Any résection of a cancer of the colon can involve diarrheas, sometimes invalidating. In the same way, chemotherapies used often cause an acceleration of the transit. The patients thus see themselves proposing a mode without more or less restrictive residue: to avoid eating crudenesses, vegetables rich in fibers or sauce meats can improve comfort of life. In the same way digestive thickeners Smecta type or speed reducers of the standard transit Lopéramide can help.

Psychological support

See the article Cancer > Psychological support.

Therapeutic strategy

Cancer of the colon localized

Cancer of the colon or the metastatic rectum from the start

Cancer of the colon or the rectum secondarily metastatic

Colorectal cancer prevention

The majority of cancers of the colon and the rectum could be avoided by an heightened surveillance, a suitable lifestyle and, probably also, the oral catch of products of Chimioprévention.
  1. Monitoring: the majority of colorectaux cancers are born in Polype S (or adenomata). These lesions can be detected and removed at the time of a coloscopy. Studies show that this procedure could decrease by 80% the risk of died by intestinal cancer if one began the examinations around 45 years, then all the 5 or 10 years.
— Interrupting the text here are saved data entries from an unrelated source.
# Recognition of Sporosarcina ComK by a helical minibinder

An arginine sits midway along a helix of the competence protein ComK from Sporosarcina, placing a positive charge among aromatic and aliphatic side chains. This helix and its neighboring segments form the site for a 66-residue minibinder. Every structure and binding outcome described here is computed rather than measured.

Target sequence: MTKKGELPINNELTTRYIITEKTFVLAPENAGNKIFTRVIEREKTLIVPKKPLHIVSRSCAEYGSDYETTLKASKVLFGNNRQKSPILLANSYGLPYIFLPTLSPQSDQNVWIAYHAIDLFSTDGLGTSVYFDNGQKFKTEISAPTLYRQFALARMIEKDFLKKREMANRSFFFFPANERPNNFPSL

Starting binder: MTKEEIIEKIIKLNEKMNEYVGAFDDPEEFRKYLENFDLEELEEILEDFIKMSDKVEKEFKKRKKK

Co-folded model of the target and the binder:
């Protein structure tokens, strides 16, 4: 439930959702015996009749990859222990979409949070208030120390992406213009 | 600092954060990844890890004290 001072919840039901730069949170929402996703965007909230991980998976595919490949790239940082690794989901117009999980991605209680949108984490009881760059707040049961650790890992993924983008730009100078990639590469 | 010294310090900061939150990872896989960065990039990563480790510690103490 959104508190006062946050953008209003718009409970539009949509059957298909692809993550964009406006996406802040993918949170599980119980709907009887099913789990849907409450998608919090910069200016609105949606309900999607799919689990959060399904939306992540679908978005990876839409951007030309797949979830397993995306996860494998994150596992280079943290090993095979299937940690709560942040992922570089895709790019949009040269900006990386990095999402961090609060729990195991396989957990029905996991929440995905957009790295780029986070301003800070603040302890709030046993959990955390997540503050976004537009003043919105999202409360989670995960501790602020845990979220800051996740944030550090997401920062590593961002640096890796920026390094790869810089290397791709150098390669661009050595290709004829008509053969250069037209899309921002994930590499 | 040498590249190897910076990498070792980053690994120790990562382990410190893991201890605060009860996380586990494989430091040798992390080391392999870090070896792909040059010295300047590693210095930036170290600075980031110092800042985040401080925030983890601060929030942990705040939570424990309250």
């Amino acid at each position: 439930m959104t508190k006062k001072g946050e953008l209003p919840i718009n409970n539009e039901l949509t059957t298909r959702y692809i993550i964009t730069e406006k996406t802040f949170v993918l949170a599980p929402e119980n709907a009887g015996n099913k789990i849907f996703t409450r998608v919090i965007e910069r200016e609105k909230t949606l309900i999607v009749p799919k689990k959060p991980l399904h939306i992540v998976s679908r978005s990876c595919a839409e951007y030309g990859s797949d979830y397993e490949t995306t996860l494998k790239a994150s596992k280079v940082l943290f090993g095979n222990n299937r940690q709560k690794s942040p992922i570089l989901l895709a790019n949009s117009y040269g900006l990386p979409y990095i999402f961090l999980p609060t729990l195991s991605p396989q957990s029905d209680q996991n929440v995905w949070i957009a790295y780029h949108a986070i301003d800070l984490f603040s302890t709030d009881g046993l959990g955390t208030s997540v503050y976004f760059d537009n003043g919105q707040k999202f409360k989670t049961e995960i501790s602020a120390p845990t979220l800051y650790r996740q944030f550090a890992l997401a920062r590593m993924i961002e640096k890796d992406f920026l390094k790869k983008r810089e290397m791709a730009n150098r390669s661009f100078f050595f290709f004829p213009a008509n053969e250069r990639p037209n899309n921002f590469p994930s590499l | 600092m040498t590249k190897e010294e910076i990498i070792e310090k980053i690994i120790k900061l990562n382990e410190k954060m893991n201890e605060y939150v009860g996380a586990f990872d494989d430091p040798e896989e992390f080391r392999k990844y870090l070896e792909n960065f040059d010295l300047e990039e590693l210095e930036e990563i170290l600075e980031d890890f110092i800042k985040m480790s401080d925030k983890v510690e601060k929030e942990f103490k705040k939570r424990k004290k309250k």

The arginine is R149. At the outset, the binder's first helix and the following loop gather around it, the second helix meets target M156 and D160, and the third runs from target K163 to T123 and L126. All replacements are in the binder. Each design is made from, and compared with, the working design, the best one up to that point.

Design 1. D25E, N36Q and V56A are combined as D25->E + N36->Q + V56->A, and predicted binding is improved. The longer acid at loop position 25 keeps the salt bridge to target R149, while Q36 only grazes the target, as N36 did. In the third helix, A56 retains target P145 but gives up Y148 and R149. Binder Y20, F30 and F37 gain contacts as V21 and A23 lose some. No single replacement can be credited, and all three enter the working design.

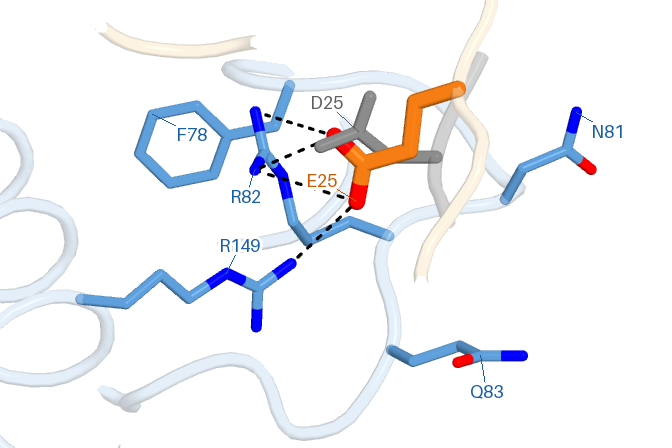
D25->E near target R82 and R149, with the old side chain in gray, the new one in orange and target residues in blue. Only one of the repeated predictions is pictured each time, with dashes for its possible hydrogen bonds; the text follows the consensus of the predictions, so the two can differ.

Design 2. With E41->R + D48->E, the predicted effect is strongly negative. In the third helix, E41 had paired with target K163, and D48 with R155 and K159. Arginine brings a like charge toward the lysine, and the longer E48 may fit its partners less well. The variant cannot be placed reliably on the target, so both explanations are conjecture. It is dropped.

  2. Lifestyle: the comparison of the incidence of cancer colorectal in various areas of the world suggests that sedentariness, the excess of introduced calories and perhaps also a mode too rich in red Meat and Charcuterie S, could increase the cancer risk. Conversely, the Physical-activity and a mode rich in Fruit S and Vegetable S, would cause a drop in the cancer risk, probably because the plants contain protective micronutriments. By changing his lifestyle, one could thus decrease the cancer risk from 60 to 80%. In addition, a food supporting the fruit and vegetables, fish and the poultries, could decrease the risk of repetition and the mortality of cancer.
  1. Chimioprévention : more than 200 products, in particular the micronutriments quoted above, as well as other nutrients like the Calcium or the Folic acid (a Vitamin B), and drugs as the Aspirine inhibit carcinogenesis in models preclinic (in the animal). In certain studies, one completely inhibits the tumors induced chemically in the colon of the rats. Other studies show the important inhibition of the spontaneous intestinal polyps in transferred mice (Min mouse). The clinical trials of chimioprévention at human volunteers had less success, but few products were tested to date. Supplements of calcium or aspirine given each day during 3 to 5 years after the removal of a polyp, decreased the reappearance of the polyps at the volunteers (from 15 to 20%). The database of chimioprévention of the INRA gives the results of all the studies published on the agents of chimioprévention at the man and the rodents.